- Phantom wallet faces lawsuit over $500,000 crypto theft due to alleged security vulnerabilities.
- Plaintiff claims private keys were stored in “unencrypted browser memory” making them vulnerable to Malware.
- The theft reportedly collapsed the Wiener Doge project which had reached a $3.1 million market cap.
A lawsuit filed Monday against Phantom Technologies claims security flaws in its popular Solana Blockchain wallet led to the theft of more than $500,000 worth of Wiener Doge tokens. According to court documents obtained by Decrypt, a cybercriminal allegedly accessed the victim’s private key from web browser memory, gaining complete access to three linked wallets without facing multi-factor authentication barriers.
The complaint, filed April 14 in the Southern District of New York by Thomas Liam Murphy and 13 other plaintiffs, alleges that Phantom exposed users to malware attacks despite marketing its security as “best-in-class.” The lawsuit claims the $3 billion-valued wallet service, which hosts approximately $25 billion in assets across 10 million users, stored private keys in unencrypted browser memory.
Security Allegations and Response
Murphy reportedly notified Phantom immediately after the theft, but the company responded that as a “noncustodial wallet,” Murphy bore “sole responsibility” for the loss. The lawsuit contends that the attacker used Phantom’s built-in “Swapper” feature to liquidate tokens worth approximately $500,000 for only $37,537 in Solana (SOL), effectively destroying the entire Wiener Doge project, which had reached a $3.1 million market capitalization according to data from GeckoTerminal.

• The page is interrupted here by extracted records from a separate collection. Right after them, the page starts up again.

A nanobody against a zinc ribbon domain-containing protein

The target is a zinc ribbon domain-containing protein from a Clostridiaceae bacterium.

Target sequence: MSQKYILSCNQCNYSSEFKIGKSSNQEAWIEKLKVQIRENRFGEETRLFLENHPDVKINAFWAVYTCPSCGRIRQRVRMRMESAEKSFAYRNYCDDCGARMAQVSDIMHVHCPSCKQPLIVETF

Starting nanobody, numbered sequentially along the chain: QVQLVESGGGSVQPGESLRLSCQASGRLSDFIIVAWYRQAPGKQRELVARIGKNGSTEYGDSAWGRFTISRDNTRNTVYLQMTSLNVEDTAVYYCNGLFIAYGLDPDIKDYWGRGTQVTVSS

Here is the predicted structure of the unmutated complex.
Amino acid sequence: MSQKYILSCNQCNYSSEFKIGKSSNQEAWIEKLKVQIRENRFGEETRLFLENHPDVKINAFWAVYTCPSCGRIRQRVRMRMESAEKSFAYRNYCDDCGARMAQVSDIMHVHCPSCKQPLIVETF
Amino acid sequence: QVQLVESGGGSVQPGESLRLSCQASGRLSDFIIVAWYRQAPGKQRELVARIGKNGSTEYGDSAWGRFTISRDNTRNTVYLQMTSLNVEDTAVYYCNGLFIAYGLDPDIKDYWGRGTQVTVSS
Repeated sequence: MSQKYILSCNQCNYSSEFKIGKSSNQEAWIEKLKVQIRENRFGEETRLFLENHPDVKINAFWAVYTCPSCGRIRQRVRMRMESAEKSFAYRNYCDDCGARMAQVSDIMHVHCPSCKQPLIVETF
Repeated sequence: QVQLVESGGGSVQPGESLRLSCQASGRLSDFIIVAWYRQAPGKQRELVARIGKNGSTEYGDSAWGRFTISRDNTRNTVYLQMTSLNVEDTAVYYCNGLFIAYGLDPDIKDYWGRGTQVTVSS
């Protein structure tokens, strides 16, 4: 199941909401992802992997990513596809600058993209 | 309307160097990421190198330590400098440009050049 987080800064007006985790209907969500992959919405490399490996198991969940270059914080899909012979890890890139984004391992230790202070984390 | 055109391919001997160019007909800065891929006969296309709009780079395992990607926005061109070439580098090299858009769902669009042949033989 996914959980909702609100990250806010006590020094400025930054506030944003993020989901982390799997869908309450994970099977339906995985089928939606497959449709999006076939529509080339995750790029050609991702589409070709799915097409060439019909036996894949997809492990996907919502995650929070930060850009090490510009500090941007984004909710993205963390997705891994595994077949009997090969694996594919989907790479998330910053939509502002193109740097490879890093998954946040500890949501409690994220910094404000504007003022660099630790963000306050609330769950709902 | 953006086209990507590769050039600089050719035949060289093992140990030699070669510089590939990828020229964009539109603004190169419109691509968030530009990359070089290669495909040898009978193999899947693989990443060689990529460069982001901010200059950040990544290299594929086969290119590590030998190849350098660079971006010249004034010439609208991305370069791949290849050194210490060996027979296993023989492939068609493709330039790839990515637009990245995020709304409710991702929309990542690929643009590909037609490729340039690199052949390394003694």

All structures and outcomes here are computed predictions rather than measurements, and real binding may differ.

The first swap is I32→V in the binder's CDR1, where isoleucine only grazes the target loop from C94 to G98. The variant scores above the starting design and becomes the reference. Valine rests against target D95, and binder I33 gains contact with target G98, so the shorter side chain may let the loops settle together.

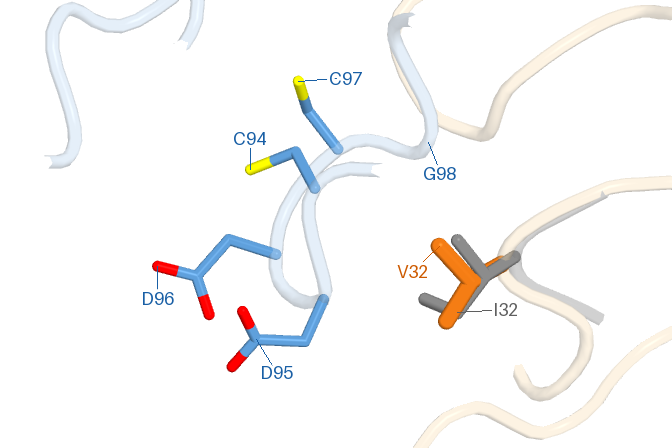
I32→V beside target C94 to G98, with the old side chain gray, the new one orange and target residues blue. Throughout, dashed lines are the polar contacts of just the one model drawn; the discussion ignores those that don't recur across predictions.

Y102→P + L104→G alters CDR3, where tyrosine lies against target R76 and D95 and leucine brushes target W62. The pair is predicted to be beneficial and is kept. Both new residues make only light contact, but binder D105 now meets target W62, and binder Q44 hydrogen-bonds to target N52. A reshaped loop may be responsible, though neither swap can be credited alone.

The complaint further alleges that Phantom “lacked any system for transaction velocity checks, geolocation anomalies, or withdrawal limits,” drawing unfavorable comparisons to Coinbase wallet’s security features.
Exchange Partnership Controversy
The lawsuit also names cryptocurrency exchange OKX, which partnered with Phantom in November 2024. The plaintiffs claim Phantom’s failure to disclose its “direct integration with OKX” was “deceptive,” particularly following OKX’s guilty plea to federal money laundering charges for allegedly facilitating $5 billion in illicit transactions.
The plaintiffs seek at least $3.1 million in damages, claiming Phantom violated the Commodity Exchange Act by operating as an unregistered trading platform while avoiding regulatory oversight through “superficial claims of decentralization.”
Neither Phantom Technologies, Thomas Liam Murphy, nor OKX immediately responded to Decrypt’s request for comments regarding the allegations. Phantom has not yet issued a public statement addressing the lawsuit’s claims.